Earlier this month, Italian supercar maker Ferrari reinforced its guidance for the year following revenue hit a record 1.29 billion euros ($1.33 billion) in the second quarter.
Outside of the luxury realm, some companies also point to strength in more expensive options. For example, Delta Air Lines cited stronger revenue recovery for offerings like Business Class and Premium Economy, compared to other class tickets.
Although the luxury sector has always had a degree of resilience, the growing wealth inequality fueled by the pandemic is adding to the sector’s current strength, said Amrita Banta, managing director of Agility Research & Strategy, which specializes in affluent consumers.
“The disposable income of most affluent consumers and high net worth consumers has increased due to less travel spending,” she said.
Besides, she said, there has been a cultural shift since the 2008 recession and that today’s high net worth consumers are less guilty regarding spending in times of downturn, and “feel entitled to spend their fortune”.

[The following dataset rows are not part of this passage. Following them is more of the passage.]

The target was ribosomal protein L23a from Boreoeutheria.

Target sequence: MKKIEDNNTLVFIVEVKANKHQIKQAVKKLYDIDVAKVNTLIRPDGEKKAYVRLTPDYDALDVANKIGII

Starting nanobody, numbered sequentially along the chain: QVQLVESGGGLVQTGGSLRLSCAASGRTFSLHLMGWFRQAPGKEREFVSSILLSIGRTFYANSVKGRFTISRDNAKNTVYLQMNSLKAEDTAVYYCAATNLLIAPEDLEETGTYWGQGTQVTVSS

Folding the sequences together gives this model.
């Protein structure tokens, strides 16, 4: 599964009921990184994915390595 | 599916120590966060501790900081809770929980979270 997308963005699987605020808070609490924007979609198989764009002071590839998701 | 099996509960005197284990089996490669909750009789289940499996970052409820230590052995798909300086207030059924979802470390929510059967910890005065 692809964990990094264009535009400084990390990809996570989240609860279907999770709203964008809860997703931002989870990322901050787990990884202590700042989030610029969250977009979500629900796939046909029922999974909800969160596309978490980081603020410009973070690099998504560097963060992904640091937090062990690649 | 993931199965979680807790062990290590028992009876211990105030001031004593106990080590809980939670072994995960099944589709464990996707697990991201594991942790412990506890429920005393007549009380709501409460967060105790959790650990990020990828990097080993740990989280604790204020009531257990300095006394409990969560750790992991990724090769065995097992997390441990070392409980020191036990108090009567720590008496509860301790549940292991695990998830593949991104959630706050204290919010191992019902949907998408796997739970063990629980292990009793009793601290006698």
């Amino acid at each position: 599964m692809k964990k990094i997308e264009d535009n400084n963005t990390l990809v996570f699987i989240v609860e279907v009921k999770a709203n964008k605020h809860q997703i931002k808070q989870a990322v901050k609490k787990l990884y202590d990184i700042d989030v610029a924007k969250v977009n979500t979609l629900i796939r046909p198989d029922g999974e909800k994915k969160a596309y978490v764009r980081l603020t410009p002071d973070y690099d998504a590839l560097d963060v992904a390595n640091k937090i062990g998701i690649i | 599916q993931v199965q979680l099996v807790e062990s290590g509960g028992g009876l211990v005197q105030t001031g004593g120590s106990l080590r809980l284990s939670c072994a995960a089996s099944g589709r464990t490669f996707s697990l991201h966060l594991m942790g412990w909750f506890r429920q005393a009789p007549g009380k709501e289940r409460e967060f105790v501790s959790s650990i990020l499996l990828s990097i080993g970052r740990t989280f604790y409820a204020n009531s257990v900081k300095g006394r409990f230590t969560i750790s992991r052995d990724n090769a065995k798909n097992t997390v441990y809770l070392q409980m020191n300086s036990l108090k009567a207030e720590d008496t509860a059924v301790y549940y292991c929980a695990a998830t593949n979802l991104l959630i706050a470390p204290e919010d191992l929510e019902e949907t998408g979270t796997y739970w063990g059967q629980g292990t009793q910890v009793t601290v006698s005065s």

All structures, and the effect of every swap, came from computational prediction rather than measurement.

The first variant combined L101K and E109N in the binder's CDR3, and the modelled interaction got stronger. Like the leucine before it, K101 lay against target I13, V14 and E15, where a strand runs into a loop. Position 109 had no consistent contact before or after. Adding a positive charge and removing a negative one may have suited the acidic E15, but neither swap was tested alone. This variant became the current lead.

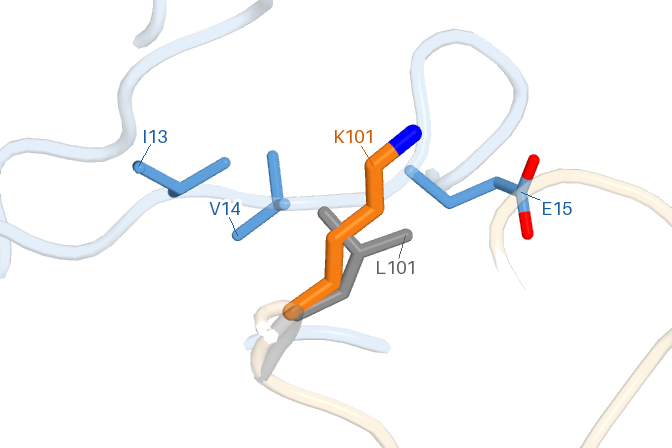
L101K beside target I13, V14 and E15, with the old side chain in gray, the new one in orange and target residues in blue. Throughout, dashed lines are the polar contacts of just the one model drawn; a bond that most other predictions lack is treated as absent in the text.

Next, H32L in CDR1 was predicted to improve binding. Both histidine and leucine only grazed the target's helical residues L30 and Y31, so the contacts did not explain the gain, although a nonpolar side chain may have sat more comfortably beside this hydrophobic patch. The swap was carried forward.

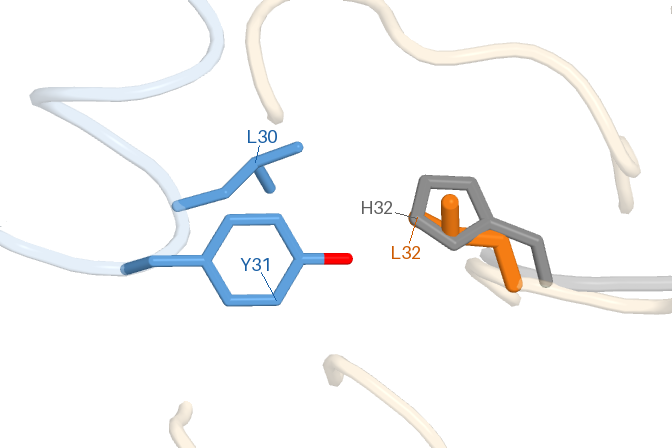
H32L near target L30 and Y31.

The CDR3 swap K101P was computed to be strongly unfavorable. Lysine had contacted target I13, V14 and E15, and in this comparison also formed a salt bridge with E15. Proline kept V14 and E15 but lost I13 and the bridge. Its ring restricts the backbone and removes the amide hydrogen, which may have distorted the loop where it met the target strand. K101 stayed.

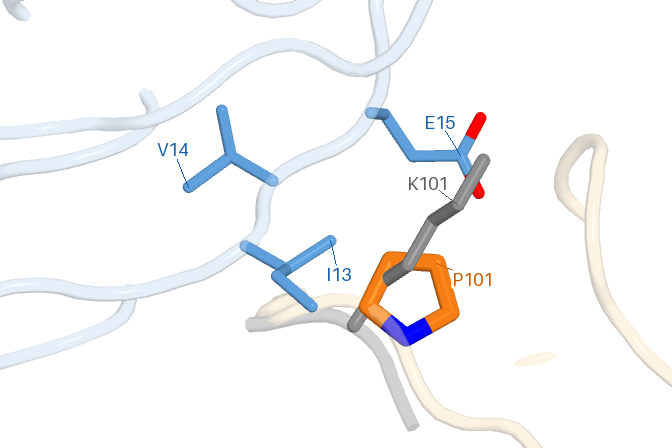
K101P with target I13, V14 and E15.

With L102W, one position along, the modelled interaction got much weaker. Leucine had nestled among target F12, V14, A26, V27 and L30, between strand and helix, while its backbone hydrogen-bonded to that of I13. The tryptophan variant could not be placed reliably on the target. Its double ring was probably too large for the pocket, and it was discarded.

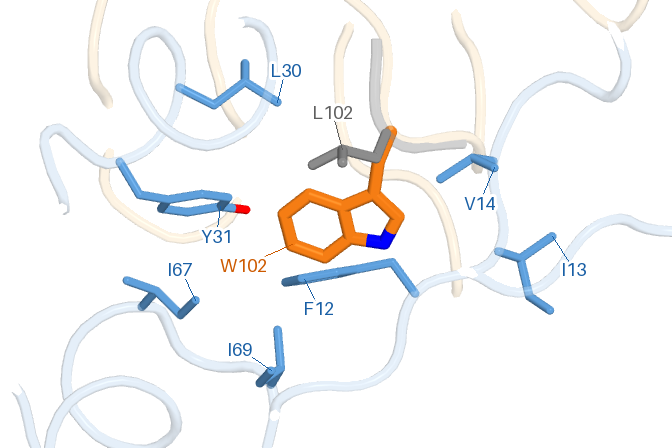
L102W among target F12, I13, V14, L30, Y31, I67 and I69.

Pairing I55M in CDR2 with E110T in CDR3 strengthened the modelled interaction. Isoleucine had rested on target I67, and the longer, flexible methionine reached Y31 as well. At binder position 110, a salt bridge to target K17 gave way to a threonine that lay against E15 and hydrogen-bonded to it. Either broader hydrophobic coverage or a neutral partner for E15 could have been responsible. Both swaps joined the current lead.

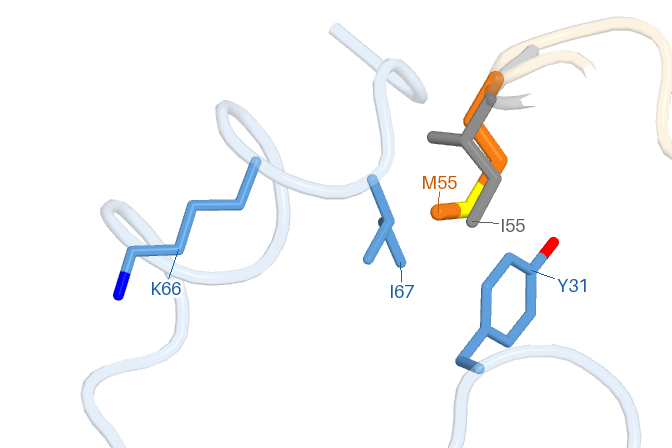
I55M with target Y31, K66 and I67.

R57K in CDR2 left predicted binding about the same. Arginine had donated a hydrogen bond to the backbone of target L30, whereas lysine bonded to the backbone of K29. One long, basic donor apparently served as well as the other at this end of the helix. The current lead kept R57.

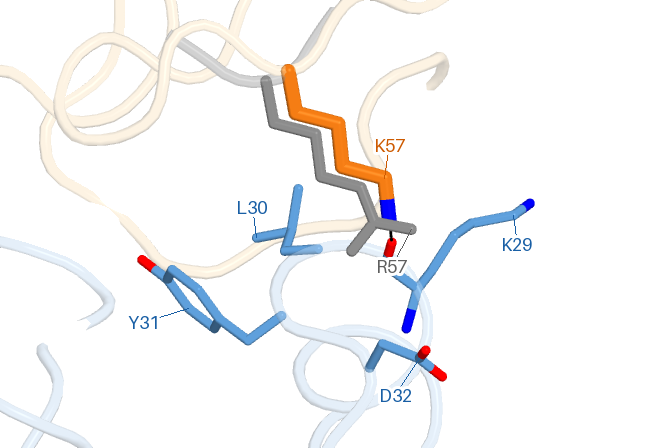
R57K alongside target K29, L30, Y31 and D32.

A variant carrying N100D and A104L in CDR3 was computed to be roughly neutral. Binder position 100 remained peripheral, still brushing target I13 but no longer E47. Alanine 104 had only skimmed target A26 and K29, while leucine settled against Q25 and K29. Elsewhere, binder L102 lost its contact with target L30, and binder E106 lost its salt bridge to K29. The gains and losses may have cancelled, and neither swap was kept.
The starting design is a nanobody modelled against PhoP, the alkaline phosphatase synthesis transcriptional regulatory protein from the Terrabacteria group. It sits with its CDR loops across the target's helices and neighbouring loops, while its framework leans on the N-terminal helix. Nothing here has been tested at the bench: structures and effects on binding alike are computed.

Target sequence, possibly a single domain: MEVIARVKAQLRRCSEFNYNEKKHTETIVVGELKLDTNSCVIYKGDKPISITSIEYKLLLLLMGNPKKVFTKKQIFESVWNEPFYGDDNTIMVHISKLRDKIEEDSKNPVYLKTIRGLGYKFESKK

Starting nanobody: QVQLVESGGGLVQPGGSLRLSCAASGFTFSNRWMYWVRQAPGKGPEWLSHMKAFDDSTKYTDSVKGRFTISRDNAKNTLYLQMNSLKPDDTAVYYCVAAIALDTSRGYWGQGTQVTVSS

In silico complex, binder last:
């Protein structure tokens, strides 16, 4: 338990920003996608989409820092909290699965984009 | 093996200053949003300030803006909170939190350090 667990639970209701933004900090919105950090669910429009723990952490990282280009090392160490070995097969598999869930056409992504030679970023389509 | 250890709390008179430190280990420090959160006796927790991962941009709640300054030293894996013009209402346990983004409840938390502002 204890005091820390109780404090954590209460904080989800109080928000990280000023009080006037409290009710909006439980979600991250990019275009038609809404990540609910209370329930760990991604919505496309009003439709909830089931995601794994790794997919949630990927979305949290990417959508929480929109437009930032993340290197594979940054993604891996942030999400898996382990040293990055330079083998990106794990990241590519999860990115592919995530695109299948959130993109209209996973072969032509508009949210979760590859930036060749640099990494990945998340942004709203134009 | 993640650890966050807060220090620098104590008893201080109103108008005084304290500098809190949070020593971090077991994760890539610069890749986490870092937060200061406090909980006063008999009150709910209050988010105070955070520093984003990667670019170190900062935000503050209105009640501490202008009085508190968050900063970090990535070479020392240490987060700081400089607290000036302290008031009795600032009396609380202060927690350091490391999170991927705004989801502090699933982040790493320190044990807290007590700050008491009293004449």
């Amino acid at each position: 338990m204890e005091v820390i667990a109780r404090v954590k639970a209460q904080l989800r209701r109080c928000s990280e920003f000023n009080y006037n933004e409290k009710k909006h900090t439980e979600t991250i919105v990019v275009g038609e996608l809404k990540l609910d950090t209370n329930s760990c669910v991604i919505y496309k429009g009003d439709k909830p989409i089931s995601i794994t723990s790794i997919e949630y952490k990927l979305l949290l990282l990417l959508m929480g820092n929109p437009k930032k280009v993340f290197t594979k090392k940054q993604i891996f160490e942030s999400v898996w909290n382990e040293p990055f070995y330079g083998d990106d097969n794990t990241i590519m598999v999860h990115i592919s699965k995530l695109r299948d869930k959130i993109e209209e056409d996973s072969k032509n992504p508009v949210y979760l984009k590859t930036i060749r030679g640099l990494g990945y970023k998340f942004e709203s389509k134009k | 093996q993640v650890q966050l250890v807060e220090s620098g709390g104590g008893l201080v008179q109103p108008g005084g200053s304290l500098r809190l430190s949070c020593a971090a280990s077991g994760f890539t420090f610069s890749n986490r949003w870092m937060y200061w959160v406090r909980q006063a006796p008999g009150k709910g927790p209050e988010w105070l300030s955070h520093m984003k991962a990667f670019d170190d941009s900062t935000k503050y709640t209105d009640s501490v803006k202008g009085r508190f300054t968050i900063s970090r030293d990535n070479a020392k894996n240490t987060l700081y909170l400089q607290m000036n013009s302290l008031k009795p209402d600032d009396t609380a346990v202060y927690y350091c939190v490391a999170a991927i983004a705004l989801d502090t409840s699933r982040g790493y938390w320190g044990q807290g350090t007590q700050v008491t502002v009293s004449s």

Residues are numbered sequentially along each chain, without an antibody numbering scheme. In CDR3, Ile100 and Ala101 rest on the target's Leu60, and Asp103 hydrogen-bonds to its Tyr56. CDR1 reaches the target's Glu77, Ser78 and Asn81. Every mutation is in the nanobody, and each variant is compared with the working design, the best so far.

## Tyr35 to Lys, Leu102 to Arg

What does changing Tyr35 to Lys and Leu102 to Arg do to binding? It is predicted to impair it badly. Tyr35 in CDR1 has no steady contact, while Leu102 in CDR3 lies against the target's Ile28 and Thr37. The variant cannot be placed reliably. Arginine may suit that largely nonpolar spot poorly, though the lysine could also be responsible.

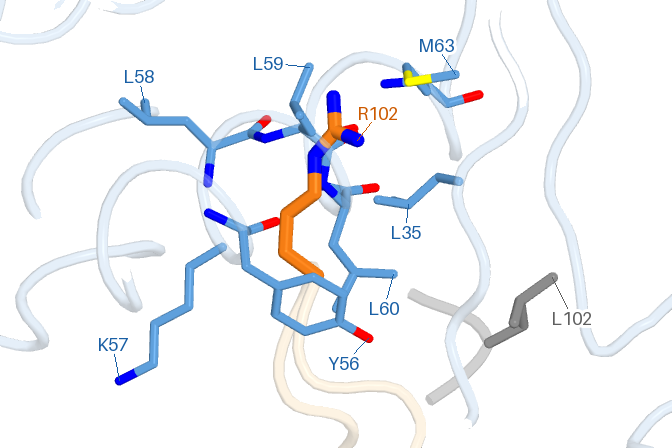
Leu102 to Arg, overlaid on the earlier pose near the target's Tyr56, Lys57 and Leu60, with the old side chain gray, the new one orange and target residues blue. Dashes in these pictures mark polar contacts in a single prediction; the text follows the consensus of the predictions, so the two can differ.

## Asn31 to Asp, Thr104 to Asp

Luxury Institute’s Pedraza said luxury firms may be seeing a spending slowdown among 80% of their “nearly affluent” customers. But he said those consumers usually only account for regarding 30% of sales.
Instead, he said, luxury brands often rely on just 20% of their customers — the ultra-wealthy and the ultra-wealthy — for the majority of their sales. He said that as this cadre is more resistant to inflation and stagnation, luxury firms tend to eventually experience a slowdown.
“The type of customers and the amount of sales that luxury brands have, make them very flexible,” he said. “It’s not immune, but it’s super flexible.”